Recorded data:
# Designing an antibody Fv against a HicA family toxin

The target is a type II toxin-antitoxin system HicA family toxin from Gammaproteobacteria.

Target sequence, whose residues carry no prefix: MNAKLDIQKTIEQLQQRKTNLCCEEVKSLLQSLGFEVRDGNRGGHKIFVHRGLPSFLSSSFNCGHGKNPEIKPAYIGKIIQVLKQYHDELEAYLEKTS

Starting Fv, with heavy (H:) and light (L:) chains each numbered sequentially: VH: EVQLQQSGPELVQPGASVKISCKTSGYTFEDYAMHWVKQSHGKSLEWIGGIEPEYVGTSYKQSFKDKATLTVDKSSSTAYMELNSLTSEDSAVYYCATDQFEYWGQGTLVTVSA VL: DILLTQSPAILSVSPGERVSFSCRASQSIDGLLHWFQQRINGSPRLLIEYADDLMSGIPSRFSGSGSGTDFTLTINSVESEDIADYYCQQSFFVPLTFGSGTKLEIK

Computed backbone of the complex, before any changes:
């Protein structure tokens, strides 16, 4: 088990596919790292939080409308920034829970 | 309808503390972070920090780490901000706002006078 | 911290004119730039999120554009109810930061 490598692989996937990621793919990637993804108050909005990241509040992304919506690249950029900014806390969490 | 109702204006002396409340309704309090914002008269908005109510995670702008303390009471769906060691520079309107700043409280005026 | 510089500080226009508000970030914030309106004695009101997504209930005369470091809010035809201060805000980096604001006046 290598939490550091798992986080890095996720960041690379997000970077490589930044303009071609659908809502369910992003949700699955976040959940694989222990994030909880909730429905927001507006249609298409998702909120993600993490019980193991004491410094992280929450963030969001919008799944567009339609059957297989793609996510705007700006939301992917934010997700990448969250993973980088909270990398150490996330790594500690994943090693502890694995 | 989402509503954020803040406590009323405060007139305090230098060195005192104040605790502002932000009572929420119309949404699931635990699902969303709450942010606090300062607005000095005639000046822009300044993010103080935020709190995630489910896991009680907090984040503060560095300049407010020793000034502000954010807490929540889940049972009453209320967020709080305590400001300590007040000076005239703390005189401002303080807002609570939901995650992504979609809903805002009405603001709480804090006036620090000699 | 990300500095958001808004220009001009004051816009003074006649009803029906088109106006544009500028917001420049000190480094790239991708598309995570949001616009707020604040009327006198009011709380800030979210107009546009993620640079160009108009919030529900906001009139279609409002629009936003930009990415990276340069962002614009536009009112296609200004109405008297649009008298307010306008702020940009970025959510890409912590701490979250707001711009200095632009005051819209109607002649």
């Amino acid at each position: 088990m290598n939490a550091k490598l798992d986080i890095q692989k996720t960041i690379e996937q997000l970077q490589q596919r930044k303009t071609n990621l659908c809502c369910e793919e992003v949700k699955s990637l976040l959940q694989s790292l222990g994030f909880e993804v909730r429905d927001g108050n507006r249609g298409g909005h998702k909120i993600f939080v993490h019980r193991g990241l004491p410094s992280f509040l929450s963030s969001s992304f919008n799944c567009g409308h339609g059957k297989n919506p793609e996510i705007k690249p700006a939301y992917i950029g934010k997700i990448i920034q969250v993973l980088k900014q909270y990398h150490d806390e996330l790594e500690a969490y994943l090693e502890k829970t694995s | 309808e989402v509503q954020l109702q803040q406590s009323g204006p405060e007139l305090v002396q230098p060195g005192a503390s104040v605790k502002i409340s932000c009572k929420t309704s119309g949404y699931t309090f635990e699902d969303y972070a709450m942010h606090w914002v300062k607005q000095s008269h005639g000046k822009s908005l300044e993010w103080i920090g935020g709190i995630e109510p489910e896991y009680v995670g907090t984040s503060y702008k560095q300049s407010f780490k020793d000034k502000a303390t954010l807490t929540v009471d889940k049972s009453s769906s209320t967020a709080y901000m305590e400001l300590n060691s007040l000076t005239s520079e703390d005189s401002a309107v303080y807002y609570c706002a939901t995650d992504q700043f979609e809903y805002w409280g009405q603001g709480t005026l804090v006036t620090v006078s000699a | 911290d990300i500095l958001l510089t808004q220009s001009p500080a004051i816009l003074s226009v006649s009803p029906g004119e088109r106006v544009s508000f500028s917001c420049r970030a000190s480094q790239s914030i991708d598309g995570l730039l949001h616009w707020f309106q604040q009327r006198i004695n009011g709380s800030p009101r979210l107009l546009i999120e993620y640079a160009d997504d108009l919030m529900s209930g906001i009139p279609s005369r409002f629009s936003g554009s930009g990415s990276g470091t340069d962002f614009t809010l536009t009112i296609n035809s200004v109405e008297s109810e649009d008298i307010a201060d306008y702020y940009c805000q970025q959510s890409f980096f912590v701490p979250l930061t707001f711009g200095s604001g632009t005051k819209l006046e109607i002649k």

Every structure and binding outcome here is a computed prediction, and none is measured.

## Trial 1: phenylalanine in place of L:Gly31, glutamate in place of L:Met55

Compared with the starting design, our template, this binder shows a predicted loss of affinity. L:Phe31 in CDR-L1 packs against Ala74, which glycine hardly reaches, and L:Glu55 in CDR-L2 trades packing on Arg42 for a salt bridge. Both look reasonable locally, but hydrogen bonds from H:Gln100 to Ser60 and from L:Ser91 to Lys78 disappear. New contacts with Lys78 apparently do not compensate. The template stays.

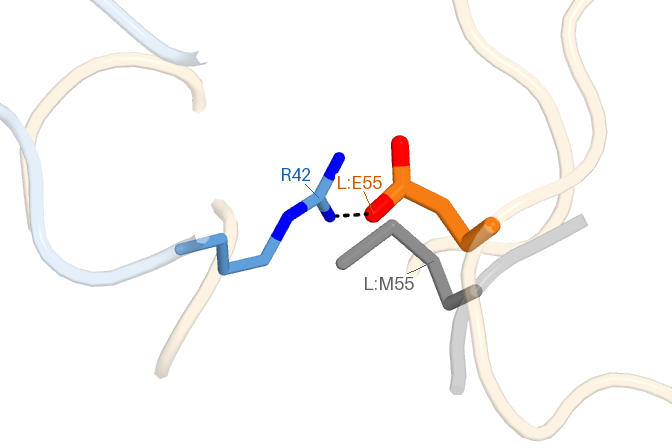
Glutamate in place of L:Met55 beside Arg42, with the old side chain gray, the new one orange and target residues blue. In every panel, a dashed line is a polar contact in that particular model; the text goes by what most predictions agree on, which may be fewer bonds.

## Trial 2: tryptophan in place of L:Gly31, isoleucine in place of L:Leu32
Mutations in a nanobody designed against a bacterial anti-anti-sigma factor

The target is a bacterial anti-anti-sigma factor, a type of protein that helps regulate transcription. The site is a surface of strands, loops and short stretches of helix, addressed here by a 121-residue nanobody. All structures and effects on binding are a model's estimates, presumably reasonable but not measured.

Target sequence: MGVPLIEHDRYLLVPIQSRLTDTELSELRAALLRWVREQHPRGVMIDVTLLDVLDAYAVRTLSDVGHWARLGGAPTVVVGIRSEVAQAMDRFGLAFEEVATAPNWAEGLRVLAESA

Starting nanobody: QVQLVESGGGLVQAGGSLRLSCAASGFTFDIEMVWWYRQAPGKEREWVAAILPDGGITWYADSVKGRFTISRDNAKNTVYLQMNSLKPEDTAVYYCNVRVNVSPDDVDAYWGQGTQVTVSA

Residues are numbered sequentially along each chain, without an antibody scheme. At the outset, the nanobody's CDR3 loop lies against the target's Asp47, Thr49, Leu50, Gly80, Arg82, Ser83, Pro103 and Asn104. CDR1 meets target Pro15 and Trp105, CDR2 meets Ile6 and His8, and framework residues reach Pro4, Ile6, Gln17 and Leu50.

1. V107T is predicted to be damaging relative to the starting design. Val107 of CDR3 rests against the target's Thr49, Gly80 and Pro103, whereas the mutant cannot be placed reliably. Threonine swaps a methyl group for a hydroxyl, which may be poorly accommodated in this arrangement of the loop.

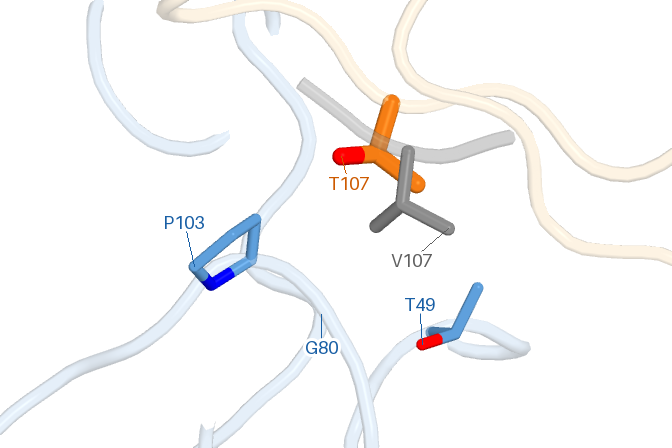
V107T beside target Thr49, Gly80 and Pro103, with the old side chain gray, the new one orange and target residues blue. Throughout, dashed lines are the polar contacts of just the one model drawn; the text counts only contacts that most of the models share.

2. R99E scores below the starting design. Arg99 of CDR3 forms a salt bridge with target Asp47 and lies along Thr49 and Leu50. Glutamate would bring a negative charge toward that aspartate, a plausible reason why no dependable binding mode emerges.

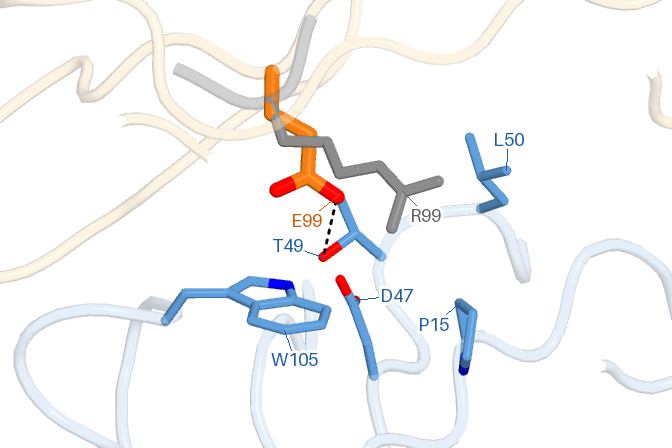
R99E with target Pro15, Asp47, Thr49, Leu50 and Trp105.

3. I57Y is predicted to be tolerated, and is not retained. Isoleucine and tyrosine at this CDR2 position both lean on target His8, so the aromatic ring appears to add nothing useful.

To do: Precisely reproduce the lines of the entries, beginning at the first and ending at the one containing "Computed backbone of". Add nothing.

Exercise answer:
# Designing an antibody Fv against a HicA family toxin

The target is a type II toxin-antitoxin system HicA family toxin from Gammaproteobacteria.

Target sequence, whose residues carry no prefix: MNAKLDIQKTIEQLQQRKTNLCCEEVKSLLQSLGFEVRDGNRGGHKIFVHRGLPSFLSSSFNCGHGKNPEIKPAYIGKIIQVLKQYHDELEAYLEKTS

Starting Fv, with heavy (H:) and light (L:) chains each numbered sequentially: VH: EVQLQQSGPELVQPGASVKISCKTSGYTFEDYAMHWVKQSHGKSLEWIGGIEPEYVGTSYKQSFKDKATLTVDKSSSTAYMELNSLTSEDSAVYYCATDQFEYWGQGTLVTVSA VL: DILLTQSPAILSVSPGERVSFSCRASQSIDGLLHWFQQRINGSPRLLIEYADDLMSGIPSRFSGSGSGTDFTLTINSVESEDIADYYCQQSFFVPLTFGSGTKLEIK

Computed backbone of the complex, before any changes:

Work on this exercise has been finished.